For a minute or more she stood looking at him as he sat with his eyes fixed upon the picture, and while she looked an expression of pity stole across her sweet pale face.
“I wonder what curse there is laid upon us that we should be always doomed to seek what we cannot find?” she said aloud.
He heard her now, and looking up saw her standing in the glow and flicker of the firelight, which played upon her white face and black-draped form. He started violently; as he did so she loosed the heavy cloak and hood that she wore and it fell behind her. But where was the lovely rounded form, and where the clustering golden curls? Gone, and in their place a coarse robe of blue serge, on which hung a crucifix, and the white hood of the nun.
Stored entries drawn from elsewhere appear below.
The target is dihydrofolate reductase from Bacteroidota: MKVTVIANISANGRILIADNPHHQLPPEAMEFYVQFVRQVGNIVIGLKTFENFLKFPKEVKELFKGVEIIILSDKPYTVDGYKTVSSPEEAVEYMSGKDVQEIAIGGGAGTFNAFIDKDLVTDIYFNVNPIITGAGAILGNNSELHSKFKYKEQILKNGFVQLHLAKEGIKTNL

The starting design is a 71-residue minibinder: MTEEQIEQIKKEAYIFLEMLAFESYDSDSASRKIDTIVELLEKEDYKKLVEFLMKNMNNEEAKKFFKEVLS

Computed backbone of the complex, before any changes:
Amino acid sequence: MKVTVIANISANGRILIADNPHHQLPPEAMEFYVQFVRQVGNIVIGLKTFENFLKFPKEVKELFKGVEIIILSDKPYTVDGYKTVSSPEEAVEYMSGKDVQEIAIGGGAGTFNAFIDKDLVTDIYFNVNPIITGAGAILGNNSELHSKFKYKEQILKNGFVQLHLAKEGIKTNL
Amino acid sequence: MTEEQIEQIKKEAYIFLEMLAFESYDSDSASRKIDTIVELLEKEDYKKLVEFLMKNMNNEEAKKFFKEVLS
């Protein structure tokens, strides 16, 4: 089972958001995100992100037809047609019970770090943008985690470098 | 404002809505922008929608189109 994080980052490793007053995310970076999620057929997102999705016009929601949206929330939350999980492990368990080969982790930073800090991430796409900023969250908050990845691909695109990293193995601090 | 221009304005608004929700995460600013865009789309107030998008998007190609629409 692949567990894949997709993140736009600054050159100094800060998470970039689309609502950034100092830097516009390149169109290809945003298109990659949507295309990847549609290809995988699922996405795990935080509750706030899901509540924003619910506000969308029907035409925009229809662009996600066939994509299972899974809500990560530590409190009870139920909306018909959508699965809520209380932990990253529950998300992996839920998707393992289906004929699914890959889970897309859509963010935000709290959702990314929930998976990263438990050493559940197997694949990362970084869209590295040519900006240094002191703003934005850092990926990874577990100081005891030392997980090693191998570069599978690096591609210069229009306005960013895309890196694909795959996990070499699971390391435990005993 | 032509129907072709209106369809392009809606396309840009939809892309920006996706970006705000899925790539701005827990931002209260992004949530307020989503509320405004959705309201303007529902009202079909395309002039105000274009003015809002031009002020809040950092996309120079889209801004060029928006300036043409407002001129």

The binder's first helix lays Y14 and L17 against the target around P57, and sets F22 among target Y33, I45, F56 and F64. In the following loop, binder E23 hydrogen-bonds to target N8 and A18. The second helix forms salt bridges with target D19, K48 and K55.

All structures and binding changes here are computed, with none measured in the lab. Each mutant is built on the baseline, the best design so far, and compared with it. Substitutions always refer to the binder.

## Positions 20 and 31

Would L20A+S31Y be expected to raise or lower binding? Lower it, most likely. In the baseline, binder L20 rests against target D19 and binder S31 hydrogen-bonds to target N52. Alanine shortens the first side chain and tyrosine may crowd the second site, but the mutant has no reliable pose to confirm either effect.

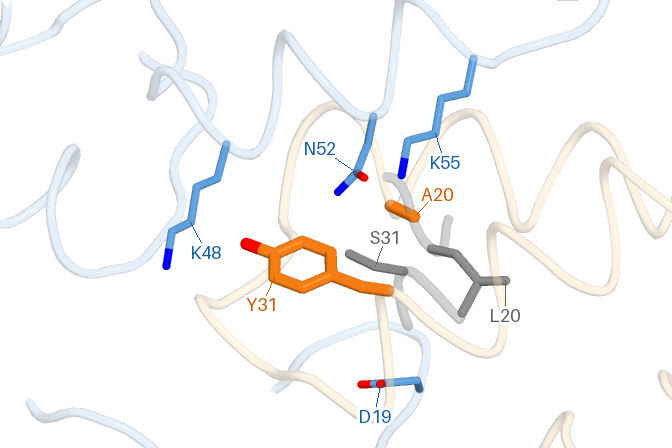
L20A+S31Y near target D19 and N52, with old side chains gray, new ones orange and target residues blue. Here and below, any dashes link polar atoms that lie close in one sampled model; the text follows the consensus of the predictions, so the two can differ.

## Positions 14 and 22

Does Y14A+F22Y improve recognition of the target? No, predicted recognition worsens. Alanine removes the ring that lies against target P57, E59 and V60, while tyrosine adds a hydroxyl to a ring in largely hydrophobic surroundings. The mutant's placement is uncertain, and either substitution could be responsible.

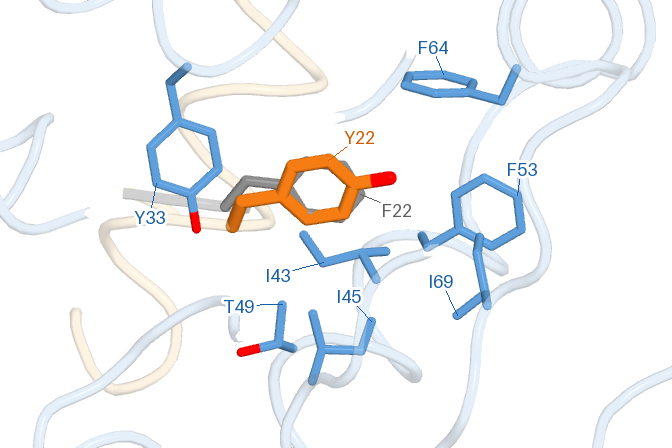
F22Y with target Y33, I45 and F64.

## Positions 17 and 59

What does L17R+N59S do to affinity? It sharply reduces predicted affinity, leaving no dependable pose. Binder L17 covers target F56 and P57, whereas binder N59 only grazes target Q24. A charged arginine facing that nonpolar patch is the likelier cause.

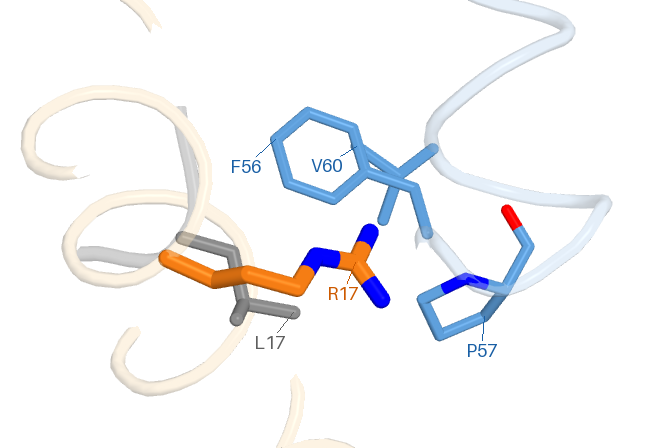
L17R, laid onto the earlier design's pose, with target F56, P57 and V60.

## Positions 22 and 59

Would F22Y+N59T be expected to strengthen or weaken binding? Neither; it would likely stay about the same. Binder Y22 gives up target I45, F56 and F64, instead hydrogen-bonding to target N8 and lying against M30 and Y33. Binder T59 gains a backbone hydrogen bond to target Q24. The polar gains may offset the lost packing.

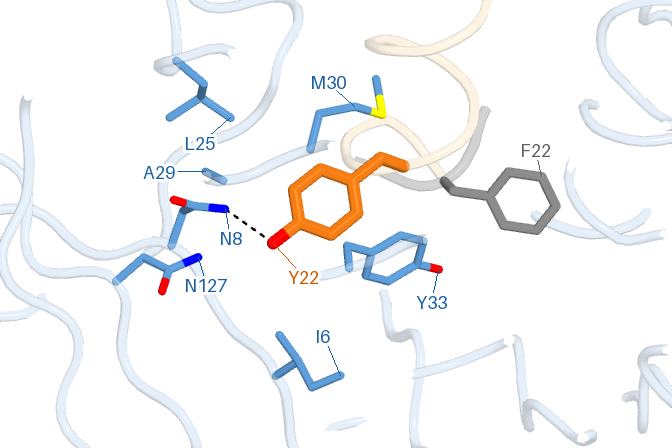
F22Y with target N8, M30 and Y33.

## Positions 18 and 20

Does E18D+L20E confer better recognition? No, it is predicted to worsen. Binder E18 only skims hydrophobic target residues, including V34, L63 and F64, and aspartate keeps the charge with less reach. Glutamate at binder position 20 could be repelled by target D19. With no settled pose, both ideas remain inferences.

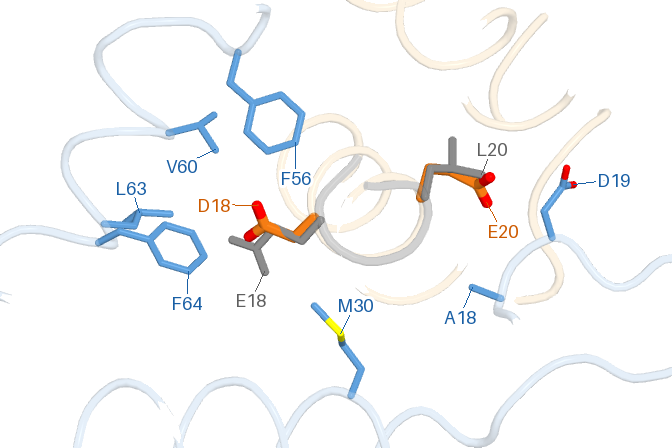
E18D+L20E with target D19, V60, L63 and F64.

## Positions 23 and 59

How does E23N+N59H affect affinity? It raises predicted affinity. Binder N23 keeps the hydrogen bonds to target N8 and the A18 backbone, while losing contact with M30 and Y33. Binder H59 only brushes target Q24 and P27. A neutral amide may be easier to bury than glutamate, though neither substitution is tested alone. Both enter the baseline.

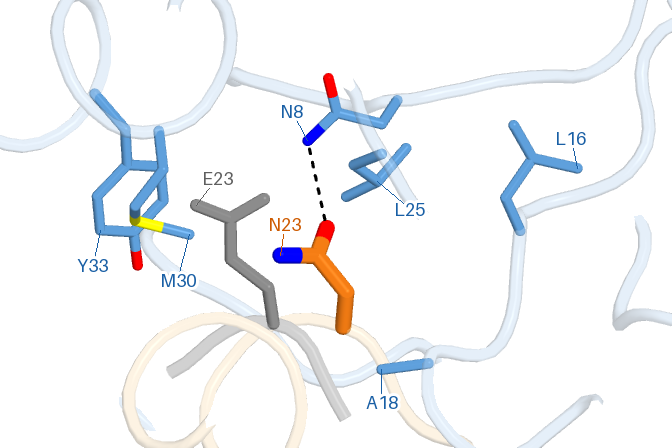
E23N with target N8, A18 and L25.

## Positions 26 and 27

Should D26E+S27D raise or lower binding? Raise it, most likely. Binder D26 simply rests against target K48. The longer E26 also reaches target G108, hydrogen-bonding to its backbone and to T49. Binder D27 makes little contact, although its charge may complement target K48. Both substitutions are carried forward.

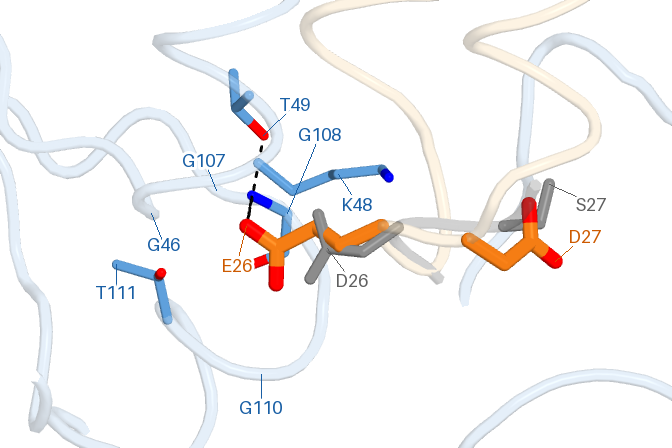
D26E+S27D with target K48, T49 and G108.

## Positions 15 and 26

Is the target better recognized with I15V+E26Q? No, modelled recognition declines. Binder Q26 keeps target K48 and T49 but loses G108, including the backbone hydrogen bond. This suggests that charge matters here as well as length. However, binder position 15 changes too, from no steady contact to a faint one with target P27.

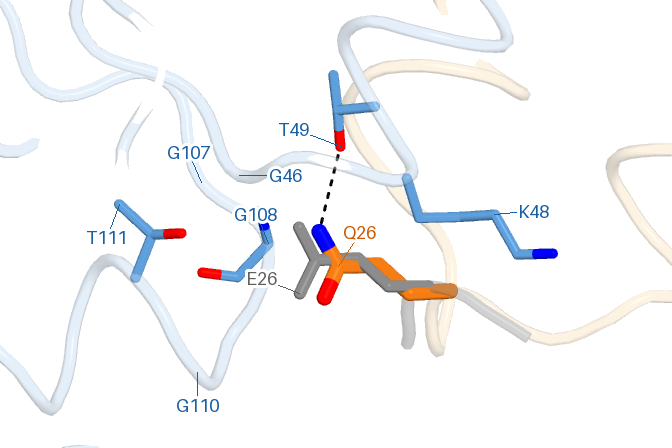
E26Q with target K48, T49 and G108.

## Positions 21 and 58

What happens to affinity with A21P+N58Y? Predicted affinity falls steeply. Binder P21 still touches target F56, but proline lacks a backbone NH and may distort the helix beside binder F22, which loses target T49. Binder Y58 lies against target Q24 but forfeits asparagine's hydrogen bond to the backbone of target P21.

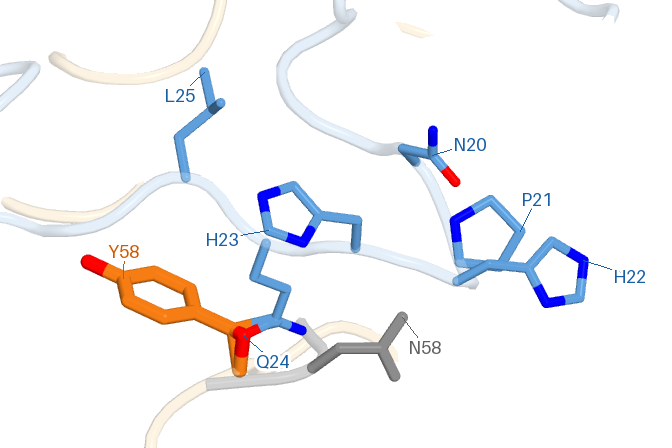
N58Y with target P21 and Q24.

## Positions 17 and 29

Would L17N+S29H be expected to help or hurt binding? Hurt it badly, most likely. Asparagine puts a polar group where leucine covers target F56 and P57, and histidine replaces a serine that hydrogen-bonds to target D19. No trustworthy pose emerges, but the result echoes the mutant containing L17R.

He sprang from his chair with an exclamation, not knowing if he dreamed or if he really saw the woman who stood there like a ghost in the firelight.
“Forgive me, Edward,” she said presently, in her sweet low voice. “I daresay that this all looks theatrical enough—but I have put on this dress for two reasons: firstly, because I must leave this town in an hour’s time and wish to do so unknown; and secondly, to show that you need not fear that I have come to be troublesome. Will you light the candles?”
He did so mechanically, and then pulled down the blinds. Meanwhile Belle had seated herself near the table, her face buried in her hands.
“What is the meaning of all this, Belle?” he said.
“‘Sister Agnes,’ you must call me now,” she said, taking her hands from her face. “The meaning of it is that I have left the world and entered a sisterhood which works among the poor in London, and I have come to bid you farewell, a last farewell.”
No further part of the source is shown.